You and your little clique of misfits can wallow in your misandry, or whatever malady that happens to afflict you, the rest of us will continue to respect the sacrifice of those who choose to give their lives for others.
Many years ago my husband and I along with my mother and step father were involved in a flood in South Dakota. My husband and I survived, but my mother and step father were killed as they had to swim for their lives.
When it came to settle the insurance for them, I did not receive any of the money because the insurance company said that because he was a man my step father more than likely outlived my mother, and therefore only his family would receive the money.
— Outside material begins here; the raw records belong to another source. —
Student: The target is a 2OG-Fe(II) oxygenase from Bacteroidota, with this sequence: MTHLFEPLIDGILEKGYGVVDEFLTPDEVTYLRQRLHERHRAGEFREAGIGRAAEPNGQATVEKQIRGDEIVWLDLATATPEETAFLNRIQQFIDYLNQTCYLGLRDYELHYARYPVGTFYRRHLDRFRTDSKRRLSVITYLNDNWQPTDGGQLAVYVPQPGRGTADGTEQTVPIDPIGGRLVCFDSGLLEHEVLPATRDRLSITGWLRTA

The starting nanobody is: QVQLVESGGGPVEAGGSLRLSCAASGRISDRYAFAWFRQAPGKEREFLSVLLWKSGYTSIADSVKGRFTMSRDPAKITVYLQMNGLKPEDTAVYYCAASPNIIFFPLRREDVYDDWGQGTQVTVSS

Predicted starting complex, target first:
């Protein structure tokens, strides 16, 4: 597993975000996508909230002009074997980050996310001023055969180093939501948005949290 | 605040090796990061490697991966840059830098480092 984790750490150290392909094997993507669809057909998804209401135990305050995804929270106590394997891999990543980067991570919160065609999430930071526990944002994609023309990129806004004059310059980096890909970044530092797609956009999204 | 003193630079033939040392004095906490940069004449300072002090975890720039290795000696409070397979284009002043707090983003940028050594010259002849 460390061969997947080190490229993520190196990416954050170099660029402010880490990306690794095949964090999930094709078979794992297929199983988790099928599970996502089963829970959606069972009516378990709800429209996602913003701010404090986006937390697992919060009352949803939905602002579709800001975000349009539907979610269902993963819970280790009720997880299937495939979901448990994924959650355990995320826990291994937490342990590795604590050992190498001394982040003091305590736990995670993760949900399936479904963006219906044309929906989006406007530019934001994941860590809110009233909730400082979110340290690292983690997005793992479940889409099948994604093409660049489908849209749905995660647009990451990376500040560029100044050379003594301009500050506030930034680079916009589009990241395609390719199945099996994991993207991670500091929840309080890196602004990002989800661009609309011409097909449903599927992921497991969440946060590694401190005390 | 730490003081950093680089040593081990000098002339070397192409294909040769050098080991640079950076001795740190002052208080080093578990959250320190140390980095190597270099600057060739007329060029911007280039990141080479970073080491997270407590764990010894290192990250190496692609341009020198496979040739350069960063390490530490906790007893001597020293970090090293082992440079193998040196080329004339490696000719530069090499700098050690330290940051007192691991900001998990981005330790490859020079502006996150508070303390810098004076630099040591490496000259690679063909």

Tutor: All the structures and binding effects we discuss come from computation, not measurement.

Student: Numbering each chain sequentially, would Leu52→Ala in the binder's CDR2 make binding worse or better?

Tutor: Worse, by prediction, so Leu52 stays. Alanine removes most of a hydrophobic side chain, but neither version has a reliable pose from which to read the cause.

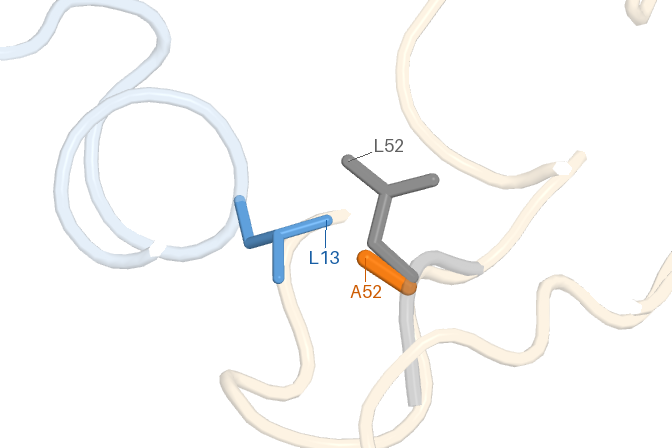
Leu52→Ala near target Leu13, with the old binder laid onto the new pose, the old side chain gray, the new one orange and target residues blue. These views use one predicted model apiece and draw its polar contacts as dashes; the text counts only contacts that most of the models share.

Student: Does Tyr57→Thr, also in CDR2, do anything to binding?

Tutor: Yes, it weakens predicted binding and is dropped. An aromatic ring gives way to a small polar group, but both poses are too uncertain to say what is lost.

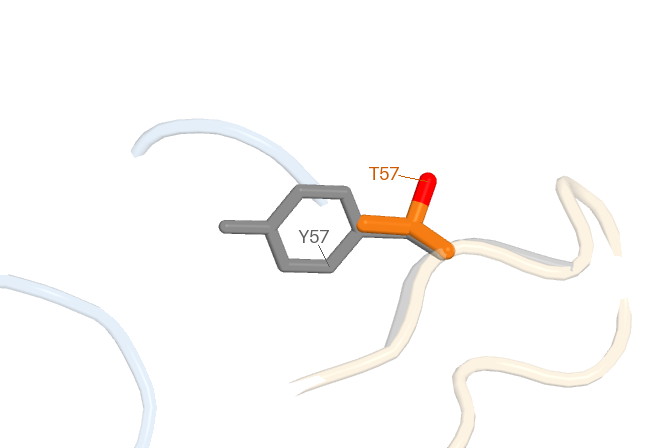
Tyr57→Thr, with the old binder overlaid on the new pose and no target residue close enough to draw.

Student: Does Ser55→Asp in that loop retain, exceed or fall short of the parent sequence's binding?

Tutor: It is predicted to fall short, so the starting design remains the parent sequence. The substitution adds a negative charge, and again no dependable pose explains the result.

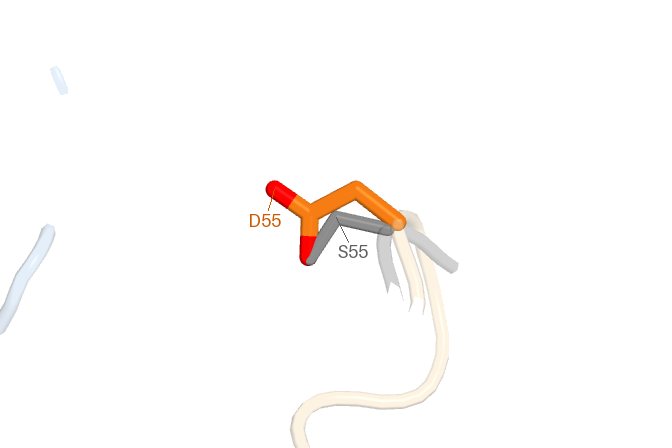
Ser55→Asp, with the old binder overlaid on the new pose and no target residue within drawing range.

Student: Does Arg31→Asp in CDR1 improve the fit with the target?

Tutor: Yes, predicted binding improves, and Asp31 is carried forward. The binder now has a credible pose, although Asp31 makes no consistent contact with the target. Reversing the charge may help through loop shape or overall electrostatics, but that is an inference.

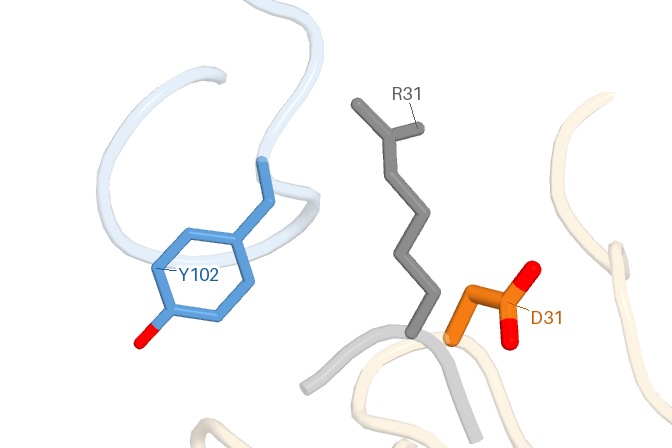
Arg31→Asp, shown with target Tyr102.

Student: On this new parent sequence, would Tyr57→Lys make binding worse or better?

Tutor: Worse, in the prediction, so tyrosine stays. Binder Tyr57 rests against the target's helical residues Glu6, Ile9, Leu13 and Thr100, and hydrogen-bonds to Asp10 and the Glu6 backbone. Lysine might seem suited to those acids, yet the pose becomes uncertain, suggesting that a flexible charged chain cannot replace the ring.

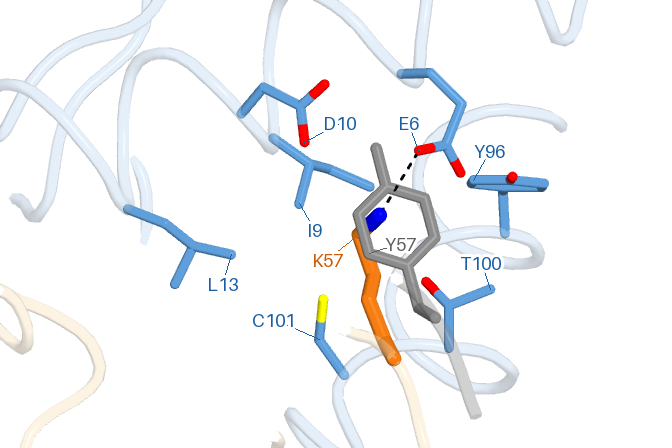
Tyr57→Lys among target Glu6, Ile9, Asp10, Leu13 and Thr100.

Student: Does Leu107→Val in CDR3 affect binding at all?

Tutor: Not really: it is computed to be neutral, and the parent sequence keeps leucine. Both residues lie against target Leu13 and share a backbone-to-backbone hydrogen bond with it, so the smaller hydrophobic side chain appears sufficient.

My mother was a strong swimmer so I know that of the two she would have survived longer, but that was their policy.
My Grandmother and son would have been on that ship, except for a last minute glitch.
They would not have been on first class.
And even if they did, modesty would have prevented their taking off those long skirts and petticoats which must have exerted serious drag in the water.
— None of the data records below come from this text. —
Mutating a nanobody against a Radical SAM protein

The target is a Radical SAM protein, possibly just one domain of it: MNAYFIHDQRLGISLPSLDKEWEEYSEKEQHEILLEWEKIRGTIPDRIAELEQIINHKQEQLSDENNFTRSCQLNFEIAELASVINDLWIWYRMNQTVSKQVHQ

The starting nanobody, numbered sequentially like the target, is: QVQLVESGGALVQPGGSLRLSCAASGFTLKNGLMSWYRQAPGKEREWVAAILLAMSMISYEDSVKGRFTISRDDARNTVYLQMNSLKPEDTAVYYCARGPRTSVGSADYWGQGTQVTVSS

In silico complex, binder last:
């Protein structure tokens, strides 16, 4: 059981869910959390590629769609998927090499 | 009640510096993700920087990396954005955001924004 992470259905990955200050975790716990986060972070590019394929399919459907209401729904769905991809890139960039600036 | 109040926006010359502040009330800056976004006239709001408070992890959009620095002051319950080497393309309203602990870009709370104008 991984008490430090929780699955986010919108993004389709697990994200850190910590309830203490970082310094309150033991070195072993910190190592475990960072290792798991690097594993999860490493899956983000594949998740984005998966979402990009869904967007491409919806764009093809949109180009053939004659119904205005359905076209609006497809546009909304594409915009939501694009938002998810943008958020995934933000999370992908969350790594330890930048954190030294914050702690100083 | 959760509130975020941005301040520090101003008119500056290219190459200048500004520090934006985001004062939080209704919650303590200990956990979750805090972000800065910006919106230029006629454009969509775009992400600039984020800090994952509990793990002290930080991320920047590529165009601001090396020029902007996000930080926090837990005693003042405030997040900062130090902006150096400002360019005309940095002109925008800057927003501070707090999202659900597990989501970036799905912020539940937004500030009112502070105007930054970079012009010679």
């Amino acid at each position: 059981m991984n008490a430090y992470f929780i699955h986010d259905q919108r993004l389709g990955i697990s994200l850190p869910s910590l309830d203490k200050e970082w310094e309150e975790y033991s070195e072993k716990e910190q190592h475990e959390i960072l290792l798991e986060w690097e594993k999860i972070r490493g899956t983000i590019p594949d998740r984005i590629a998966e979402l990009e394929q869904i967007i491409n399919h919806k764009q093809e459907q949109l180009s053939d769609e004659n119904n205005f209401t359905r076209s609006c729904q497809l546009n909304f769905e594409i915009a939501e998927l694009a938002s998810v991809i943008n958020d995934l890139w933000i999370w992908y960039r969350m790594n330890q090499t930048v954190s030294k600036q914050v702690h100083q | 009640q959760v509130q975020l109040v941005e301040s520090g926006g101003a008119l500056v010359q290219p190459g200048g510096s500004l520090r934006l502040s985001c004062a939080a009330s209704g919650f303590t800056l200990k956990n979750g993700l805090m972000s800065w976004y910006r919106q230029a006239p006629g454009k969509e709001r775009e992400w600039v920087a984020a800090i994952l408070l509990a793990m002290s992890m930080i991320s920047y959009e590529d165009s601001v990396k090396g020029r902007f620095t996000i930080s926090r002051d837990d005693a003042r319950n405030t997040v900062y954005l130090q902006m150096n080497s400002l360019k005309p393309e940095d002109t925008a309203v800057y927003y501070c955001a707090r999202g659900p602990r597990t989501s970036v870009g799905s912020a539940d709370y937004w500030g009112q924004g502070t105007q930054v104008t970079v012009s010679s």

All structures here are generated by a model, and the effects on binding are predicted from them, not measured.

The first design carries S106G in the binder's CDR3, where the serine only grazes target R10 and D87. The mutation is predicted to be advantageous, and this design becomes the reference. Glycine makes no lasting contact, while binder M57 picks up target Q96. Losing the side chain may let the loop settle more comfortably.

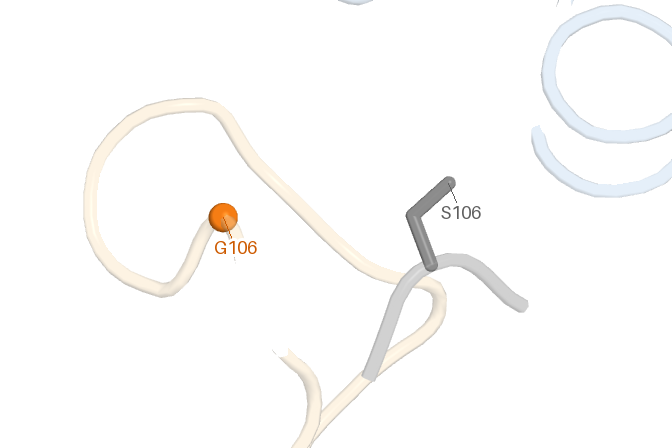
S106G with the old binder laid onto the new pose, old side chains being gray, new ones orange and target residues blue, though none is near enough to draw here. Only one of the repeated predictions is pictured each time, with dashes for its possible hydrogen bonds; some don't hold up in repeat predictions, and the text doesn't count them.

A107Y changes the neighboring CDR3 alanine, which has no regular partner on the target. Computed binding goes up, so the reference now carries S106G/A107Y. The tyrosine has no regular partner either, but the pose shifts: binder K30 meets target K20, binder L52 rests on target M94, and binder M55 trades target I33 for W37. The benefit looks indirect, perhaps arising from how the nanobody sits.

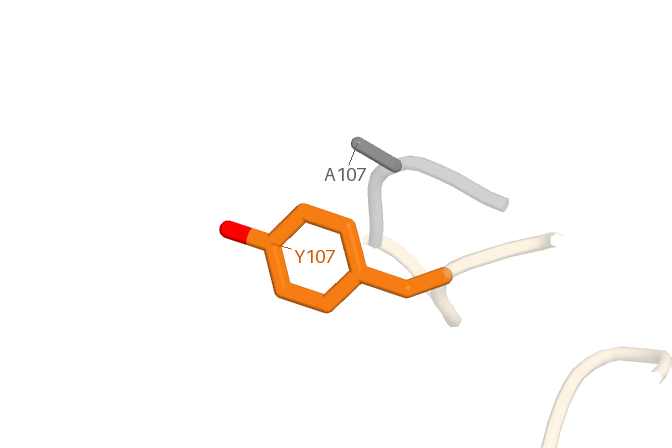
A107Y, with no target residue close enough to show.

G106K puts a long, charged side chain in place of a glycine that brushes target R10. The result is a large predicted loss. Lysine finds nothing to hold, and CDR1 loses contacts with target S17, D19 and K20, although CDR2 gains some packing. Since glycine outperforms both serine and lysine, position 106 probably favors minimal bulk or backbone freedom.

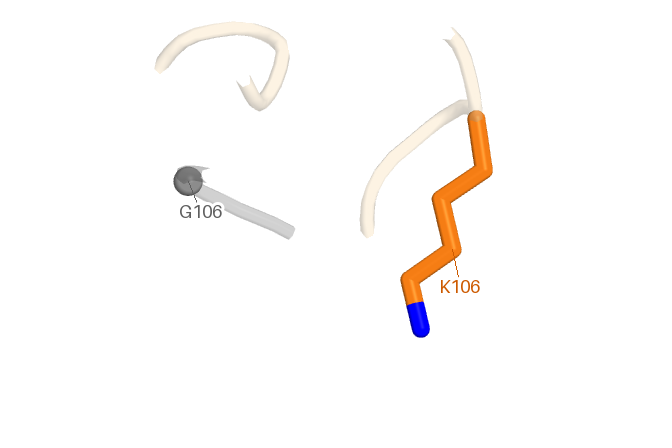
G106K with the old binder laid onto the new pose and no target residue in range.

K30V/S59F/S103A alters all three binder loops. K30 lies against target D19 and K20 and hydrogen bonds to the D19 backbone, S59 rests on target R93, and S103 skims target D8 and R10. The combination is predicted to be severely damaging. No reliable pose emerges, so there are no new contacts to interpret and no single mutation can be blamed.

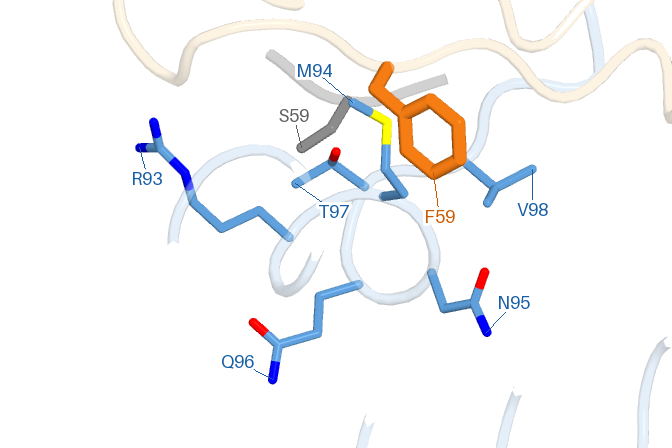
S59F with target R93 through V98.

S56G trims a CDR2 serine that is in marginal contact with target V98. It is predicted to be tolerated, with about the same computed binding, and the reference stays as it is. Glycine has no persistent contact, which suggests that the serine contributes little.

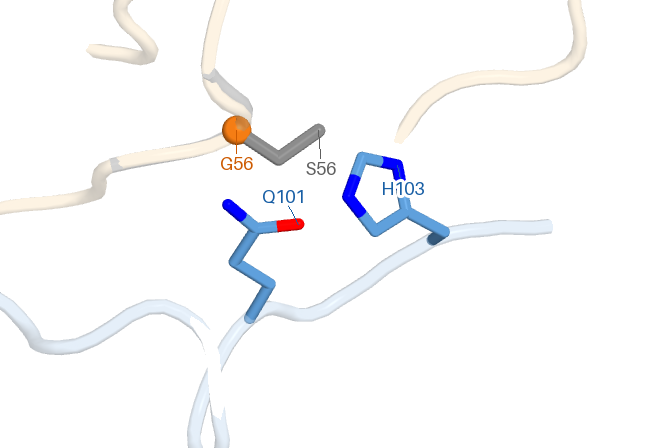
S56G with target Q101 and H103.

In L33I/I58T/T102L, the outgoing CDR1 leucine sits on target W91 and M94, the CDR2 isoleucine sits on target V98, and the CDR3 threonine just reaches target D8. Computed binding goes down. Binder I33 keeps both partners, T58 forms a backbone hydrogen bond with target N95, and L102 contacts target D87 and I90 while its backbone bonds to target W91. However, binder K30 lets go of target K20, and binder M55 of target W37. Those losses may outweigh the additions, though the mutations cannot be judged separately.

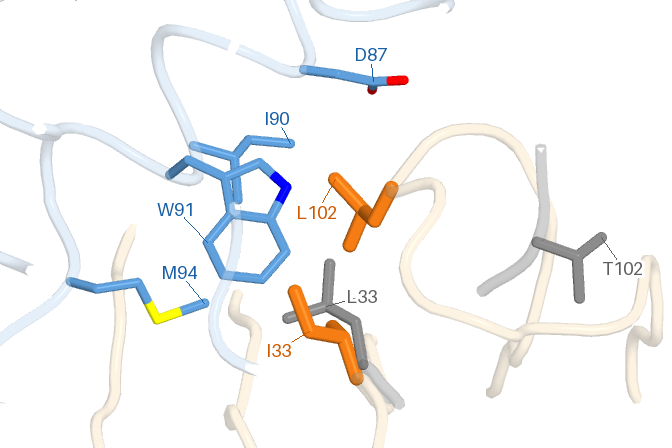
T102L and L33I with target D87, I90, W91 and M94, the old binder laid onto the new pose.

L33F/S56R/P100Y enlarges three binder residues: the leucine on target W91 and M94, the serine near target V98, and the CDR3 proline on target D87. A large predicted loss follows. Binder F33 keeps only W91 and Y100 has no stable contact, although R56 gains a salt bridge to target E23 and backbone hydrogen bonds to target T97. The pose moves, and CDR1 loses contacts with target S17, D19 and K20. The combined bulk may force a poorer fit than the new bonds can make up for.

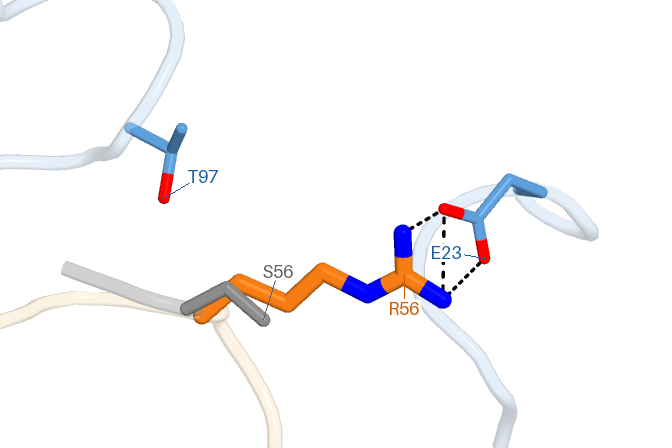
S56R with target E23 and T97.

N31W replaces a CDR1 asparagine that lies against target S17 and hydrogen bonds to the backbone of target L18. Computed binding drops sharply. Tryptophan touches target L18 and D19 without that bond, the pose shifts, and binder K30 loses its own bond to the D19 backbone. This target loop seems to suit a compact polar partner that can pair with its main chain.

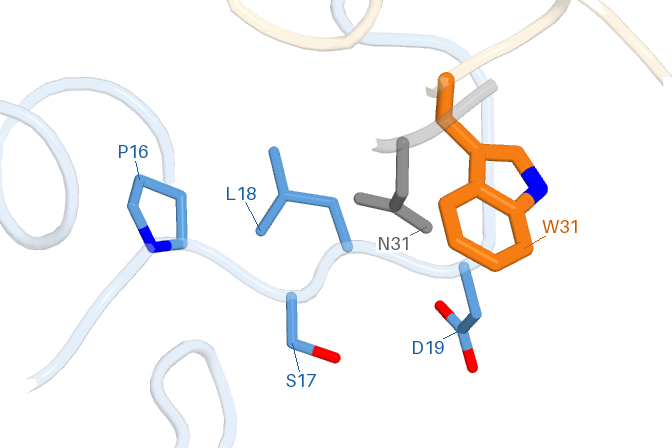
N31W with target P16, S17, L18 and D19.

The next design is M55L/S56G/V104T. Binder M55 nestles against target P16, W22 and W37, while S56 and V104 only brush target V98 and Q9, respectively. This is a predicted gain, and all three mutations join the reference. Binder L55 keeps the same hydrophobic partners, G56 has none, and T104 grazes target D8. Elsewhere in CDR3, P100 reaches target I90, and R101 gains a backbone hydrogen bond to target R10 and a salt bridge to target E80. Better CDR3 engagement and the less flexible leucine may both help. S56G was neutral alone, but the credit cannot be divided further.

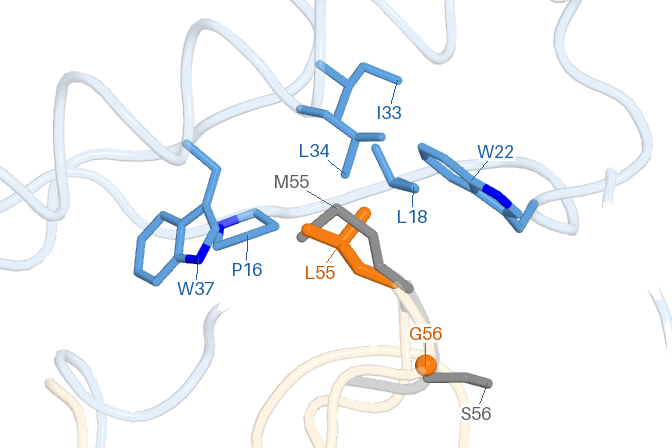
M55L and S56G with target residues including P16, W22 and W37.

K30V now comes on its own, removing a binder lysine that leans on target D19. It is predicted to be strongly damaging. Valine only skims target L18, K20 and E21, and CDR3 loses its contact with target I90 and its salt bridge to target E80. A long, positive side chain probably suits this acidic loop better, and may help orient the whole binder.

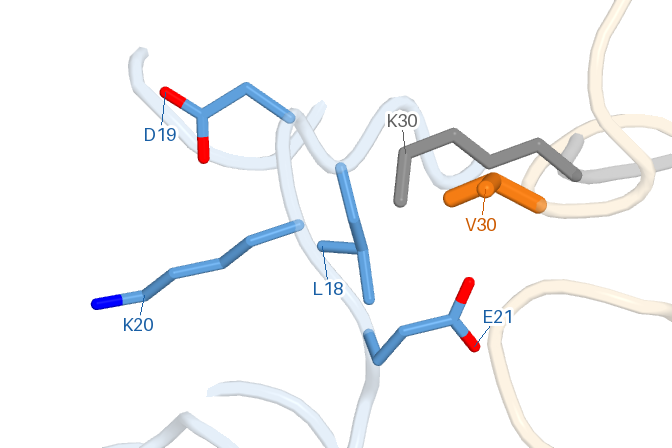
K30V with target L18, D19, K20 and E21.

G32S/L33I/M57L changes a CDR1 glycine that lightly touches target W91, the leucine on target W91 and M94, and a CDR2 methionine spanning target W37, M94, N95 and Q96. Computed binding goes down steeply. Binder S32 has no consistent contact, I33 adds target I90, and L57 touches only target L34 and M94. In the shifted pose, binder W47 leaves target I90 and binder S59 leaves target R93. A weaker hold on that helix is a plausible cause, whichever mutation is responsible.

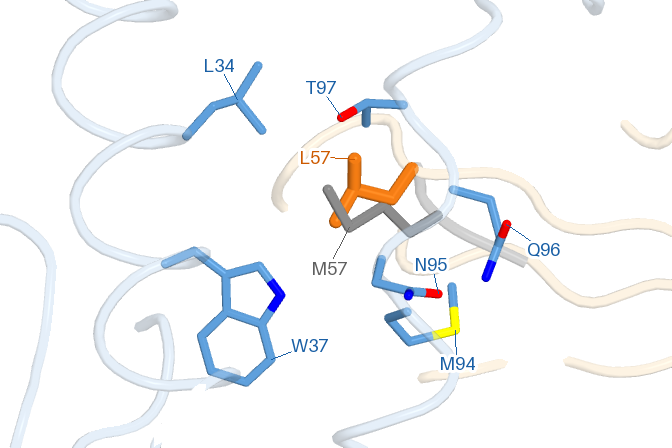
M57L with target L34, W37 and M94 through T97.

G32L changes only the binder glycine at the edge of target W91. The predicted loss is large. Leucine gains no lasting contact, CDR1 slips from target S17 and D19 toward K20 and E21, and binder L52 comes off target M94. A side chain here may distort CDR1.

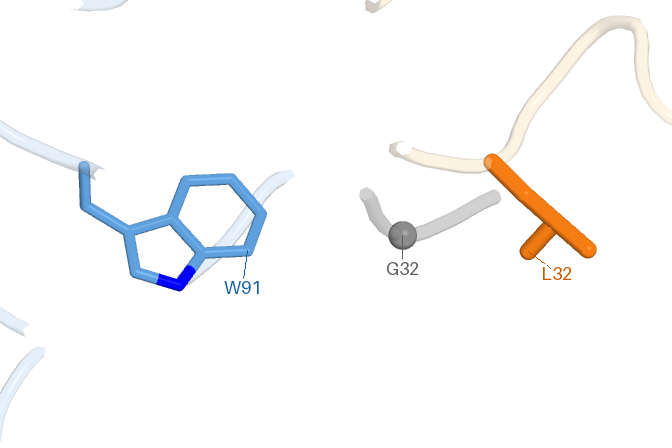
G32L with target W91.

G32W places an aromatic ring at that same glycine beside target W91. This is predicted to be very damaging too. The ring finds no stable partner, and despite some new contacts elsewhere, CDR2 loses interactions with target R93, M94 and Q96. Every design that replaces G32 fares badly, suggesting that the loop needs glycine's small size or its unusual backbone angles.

Just goes to show that the phrase, “There is no greater love than for a man to give his life for another” is an ideal in courage and love and has nothing to do with the average base man when confronted with his own impending demise.
No less an authority than Jesus Christ Himself said it, then He laid down His life voluntarily for many.
“I think it matters that we Scandinavians, by tradition and perhaps even by genetics, are more accustomed to cold weather and rough seas.”
I’d think that Scandinavians also knew more than others that in water that cold you literally have minutes; the rescue ships were too far away, and anyone that thought they’d do the “Jack thing” from the movie (clinging to a raft, with your body immersed) was completely ignorant of that.
I imagine many things are bolted down on a ship, but with plenty of time why didn’t they unbolt tables, doors, dressers, or anything else that could possibly float and toss them in the water so that people might at least have a chance of climbing up unto them and float until help came? Throw chest with blanket and clothes in the water so that floating they may be retrieved by those on the table’s, bunks etc. to rap up in and try to stay warmer until help arrives. Might be a long shot, but better than no shot at all.
“Many years ago my husband and I along with my mother and step father were involved in a flood in South Dakota. My husband and I survived, but my mother and step father were killed as they had to swim for their lives.”
- That truly is a terrible story. You honor the memory of your mother and step father by telling us about it.
Human life is fragile in all its beauty, but also the closest thing to God there is in His eternity.
Warm greetings from “cold” Scandinavia to where you live.
Sometimes, the vast Atlantic Ocean simply doesn’t exist..
Yes, life is fragil and never more fragil than during a disasteroua event like that.
Loved your "warm greetings from cold Scandinavia". You certainly live in a beautiful part of the world, and from a recent poll house some of the happiest people on earth.